[[ EXTRACTED RECORDS open ]]

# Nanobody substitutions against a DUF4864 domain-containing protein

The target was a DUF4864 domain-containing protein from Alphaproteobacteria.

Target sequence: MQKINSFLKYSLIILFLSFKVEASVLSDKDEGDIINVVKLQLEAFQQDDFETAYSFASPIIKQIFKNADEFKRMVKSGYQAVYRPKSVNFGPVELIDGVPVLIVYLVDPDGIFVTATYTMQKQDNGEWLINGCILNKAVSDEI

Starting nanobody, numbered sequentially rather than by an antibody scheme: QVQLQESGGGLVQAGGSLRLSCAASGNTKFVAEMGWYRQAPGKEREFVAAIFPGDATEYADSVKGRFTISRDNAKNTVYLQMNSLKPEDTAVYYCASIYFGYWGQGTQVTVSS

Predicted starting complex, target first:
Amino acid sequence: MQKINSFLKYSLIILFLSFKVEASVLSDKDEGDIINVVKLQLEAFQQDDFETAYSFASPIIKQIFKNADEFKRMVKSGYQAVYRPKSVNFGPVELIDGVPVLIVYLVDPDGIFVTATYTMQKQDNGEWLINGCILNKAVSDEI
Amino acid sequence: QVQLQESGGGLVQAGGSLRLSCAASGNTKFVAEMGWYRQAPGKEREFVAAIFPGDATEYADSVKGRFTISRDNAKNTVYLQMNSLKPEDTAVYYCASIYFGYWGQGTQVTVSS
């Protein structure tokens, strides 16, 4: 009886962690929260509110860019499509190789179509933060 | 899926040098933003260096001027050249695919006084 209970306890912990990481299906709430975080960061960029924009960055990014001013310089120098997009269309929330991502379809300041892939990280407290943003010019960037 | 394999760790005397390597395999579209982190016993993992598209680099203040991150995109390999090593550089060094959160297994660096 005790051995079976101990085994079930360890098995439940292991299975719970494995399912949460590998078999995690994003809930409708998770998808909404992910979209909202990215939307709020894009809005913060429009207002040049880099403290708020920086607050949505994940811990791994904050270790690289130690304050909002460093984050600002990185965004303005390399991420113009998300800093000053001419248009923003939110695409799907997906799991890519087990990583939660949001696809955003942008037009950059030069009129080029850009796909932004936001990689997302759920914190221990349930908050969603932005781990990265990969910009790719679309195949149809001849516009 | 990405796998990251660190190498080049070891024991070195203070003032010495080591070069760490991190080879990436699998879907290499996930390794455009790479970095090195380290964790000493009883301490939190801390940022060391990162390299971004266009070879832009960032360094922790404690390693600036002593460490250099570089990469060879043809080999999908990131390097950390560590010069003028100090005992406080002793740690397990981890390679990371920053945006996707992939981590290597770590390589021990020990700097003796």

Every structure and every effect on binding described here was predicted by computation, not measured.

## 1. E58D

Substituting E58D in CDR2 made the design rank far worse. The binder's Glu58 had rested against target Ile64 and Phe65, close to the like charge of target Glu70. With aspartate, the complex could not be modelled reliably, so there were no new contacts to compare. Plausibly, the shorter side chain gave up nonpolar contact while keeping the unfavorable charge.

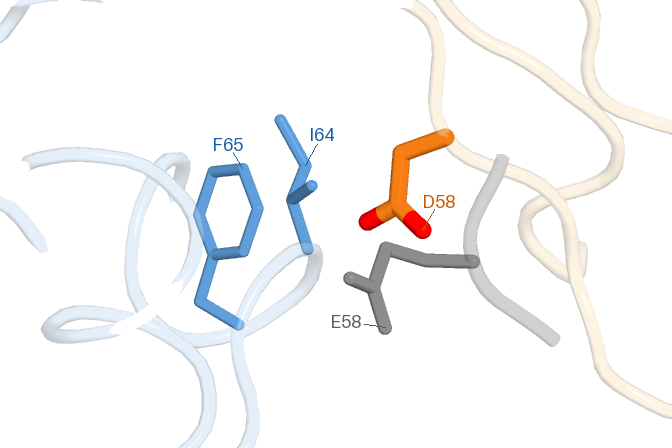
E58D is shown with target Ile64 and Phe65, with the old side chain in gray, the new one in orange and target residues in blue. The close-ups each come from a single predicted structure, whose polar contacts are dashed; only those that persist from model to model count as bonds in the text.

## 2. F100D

[[ EXTRACTED RECORDS closed ]]

**ASSIGNMENT**
Copy the listing above verbatim; the pictures it contains are to stay out.

**TASK OUTPUT**
# Nanobody substitutions against a DUF4864 domain-containing protein

The target was a DUF4864 domain-containing protein from Alphaproteobacteria.

Target sequence: MQKINSFLKYSLIILFLSFKVEASVLSDKDEGDIINVVKLQLEAFQQDDFETAYSFASPIIKQIFKNADEFKRMVKSGYQAVYRPKSVNFGPVELIDGVPVLIVYLVDPDGIFVTATYTMQKQDNGEWLINGCILNKAVSDEI

Starting nanobody, numbered sequentially rather than by an antibody scheme: QVQLQESGGGLVQAGGSLRLSCAASGNTKFVAEMGWYRQAPGKEREFVAAIFPGDATEYADSVKGRFTISRDNAKNTVYLQMNSLKPEDTAVYYCASIYFGYWGQGTQVTVSS

Predicted starting complex, target first:
Amino acid sequence: MQKINSFLKYSLIILFLSFKVEASVLSDKDEGDIINVVKLQLEAFQQDDFETAYSFASPIIKQIFKNADEFKRMVKSGYQAVYRPKSVNFGPVELIDGVPVLIVYLVDPDGIFVTATYTMQKQDNGEWLINGCILNKAVSDEI
Amino acid sequence: QVQLQESGGGLVQAGGSLRLSCAASGNTKFVAEMGWYRQAPGKEREFVAAIFPGDATEYADSVKGRFTISRDNAKNTVYLQMNSLKPEDTAVYYCASIYFGYWGQGTQVTVSS
């Protein structure tokens, strides 16, 4: 009886962690929260509110860019499509190789179509933060 | 899926040098933003260096001027050249695919006084 209970306890912990990481299906709430975080960061960029924009960055990014001013310089120098997009269309929330991502379809300041892939990280407290943003010019960037 | 394999760790005397390597395999579209982190016993993992598209680099203040991150995109390999090593550089060094959160297994660096 005790051995079976101990085994079930360890098995439940292991299975719970494995399912949460590998078999995690994003809930409708998770998808909404992910979209909202990215939307709020894009809005913060429009207002040049880099403290708020920086607050949505994940811990791994904050270790690289130690304050909002460093984050600002990185965004303005390399991420113009998300800093000053001419248009923003939110695409799907997906799991890519087990990583939660949001696809955003942008037009950059030069009129080029850009796909932004936001990689997302759920914190221990349930908050969603932005781990990265990969910009790719679309195949149809001849516009 | 990405796998990251660190190498080049070891024991070195203070003032010495080591070069760490991190080879990436699998879907290499996930390794455009790479970095090195380290964790000493009883301490939190801390940022060391990162390299971004266009070879832009960032360094922790404690390693600036002593460490250099570089990469060879043809080999999908990131390097950390560590010069003028100090005992406080002793740690397990981890390679990371920053945006996707992939981590290597770590390589021990020990700097003796």

Every structure and every effect on binding described here was predicted by computation, not measured.

## 1. E58D

Substituting E58D in CDR2 made the design rank far worse. The binder's Glu58 had rested against target Ile64 and Phe65, close to the like charge of target Glu70. With aspartate, the complex could not be modelled reliably, so there were no new contacts to compare. Plausibly, the shorter side chain gave up nonpolar contact while keeping the unfavorable charge.

E58D is shown with target Ile64 and Phe65, with the old side chain in gray, the new one in orange and target residues in blue. The close-ups each come from a single predicted structure, whose polar contacts are dashed; only those that persist from model to model count as bonds in the text.

## 2. F100D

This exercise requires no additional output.